DIRECTIONS FOR THIS TASK ▸ Only the lines that include "variant" should be copied from the data below.
::::
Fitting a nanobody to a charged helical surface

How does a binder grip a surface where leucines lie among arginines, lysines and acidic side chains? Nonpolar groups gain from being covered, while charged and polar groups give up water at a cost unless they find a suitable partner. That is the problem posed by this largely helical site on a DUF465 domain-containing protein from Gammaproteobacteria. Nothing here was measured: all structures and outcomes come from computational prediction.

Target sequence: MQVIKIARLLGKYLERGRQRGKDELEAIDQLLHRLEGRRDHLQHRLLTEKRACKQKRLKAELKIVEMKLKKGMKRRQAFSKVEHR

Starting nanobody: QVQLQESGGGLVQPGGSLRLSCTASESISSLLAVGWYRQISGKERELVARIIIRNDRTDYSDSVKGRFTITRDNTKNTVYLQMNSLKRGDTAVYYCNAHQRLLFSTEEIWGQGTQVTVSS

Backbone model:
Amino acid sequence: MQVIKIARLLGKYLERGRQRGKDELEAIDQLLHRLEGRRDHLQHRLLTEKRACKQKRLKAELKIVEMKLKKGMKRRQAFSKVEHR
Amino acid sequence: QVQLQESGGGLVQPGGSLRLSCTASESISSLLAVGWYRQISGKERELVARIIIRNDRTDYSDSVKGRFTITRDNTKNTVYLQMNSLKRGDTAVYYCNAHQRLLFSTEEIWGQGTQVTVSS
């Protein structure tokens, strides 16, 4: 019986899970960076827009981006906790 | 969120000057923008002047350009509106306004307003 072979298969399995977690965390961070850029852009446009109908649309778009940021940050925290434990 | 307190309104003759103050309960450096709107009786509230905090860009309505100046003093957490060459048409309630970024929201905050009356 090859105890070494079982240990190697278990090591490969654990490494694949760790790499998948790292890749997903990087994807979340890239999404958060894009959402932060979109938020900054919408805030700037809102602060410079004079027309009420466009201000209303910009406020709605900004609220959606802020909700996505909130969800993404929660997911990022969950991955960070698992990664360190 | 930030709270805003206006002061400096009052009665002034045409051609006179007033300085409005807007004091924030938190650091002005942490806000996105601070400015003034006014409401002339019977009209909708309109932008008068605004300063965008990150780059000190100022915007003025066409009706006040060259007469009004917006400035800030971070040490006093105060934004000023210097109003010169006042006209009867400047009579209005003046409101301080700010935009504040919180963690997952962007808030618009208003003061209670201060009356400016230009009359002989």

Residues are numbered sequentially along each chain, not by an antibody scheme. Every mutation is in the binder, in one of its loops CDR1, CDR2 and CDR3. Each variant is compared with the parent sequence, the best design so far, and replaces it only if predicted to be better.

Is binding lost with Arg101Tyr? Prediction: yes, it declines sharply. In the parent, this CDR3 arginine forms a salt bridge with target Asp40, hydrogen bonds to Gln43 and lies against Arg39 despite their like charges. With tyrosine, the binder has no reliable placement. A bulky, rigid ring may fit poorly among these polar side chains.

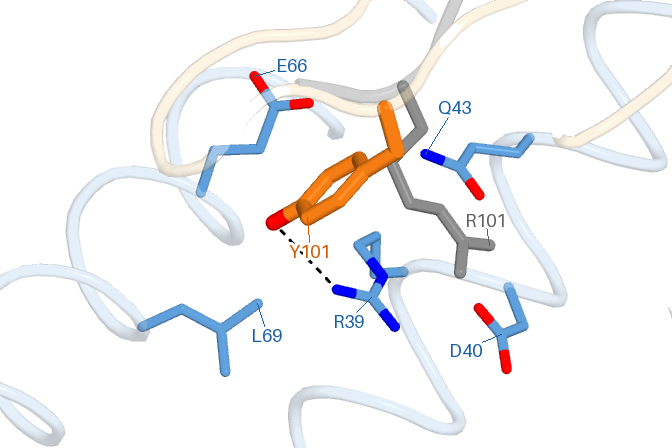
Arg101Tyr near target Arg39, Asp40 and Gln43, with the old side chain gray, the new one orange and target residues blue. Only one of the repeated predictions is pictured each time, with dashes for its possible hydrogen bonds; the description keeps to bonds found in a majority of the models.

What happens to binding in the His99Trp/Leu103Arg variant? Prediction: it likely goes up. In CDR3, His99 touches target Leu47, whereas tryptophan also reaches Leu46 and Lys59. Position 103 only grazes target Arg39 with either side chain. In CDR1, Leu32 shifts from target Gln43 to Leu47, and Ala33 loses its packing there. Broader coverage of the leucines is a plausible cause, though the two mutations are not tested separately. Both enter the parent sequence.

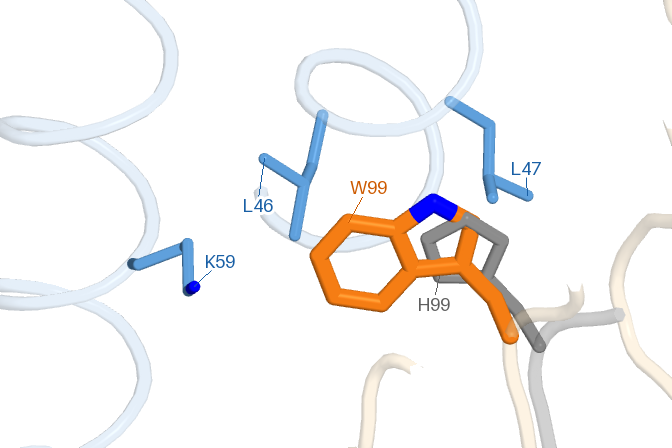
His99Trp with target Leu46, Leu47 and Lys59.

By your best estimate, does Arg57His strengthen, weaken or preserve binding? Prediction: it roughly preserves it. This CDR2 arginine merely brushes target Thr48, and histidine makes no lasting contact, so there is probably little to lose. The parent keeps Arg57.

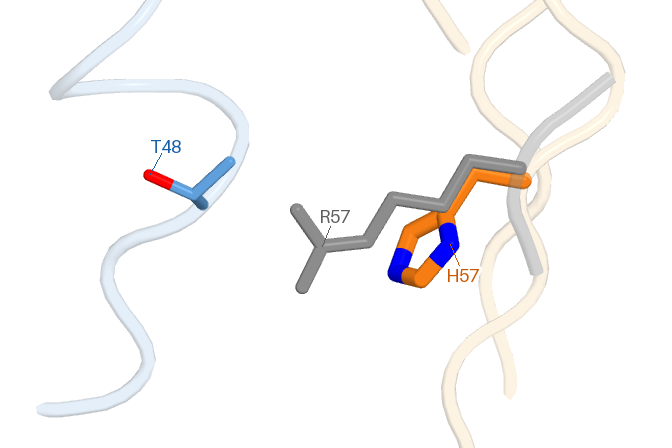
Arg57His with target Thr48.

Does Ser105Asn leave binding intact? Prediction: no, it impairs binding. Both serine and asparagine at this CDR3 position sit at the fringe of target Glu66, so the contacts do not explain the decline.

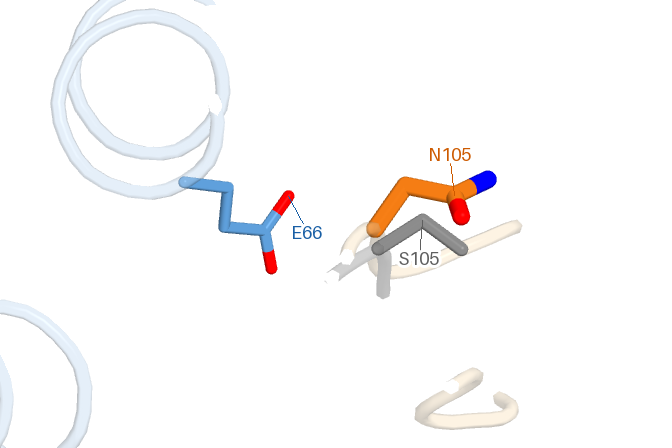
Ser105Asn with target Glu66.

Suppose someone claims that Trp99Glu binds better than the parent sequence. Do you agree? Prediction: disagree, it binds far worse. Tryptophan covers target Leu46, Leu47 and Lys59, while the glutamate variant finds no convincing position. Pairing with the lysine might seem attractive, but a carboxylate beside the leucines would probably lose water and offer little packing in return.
::::
ANSWER SECTION ▸
Residues are numbered sequentially along each chain, not by an antibody scheme. Every mutation is in the binder, in one of its loops CDR1, CDR2 and CDR3. Each variant is compared with the parent sequence, the best design so far, and replaces it only if predicted to be better.
What happens to binding in the His99Trp/Leu103Arg variant? Prediction: it likely goes up. In CDR3, His99 touches target Leu47, whereas tryptophan also reaches Leu46 and Lys59. Position 103 only grazes target Arg39 with either side chain. In CDR1, Leu32 shifts from target Gln43 to Leu47, and Ala33 loses its packing there. Broader coverage of the leucines is a plausible cause, though the two mutations are not tested separately. Both enter the parent sequence.
Suppose someone claims that Trp99Glu binds better than the parent sequence. Do you agree? Prediction: disagree, it binds far worse. Tryptophan covers target Leu46, Leu47 and Lys59, while the glutamate variant finds no convincing position. Pairing with the lysine might seem attractive, but a carboxylate beside the leucines would probably lose water and offer little packing in return.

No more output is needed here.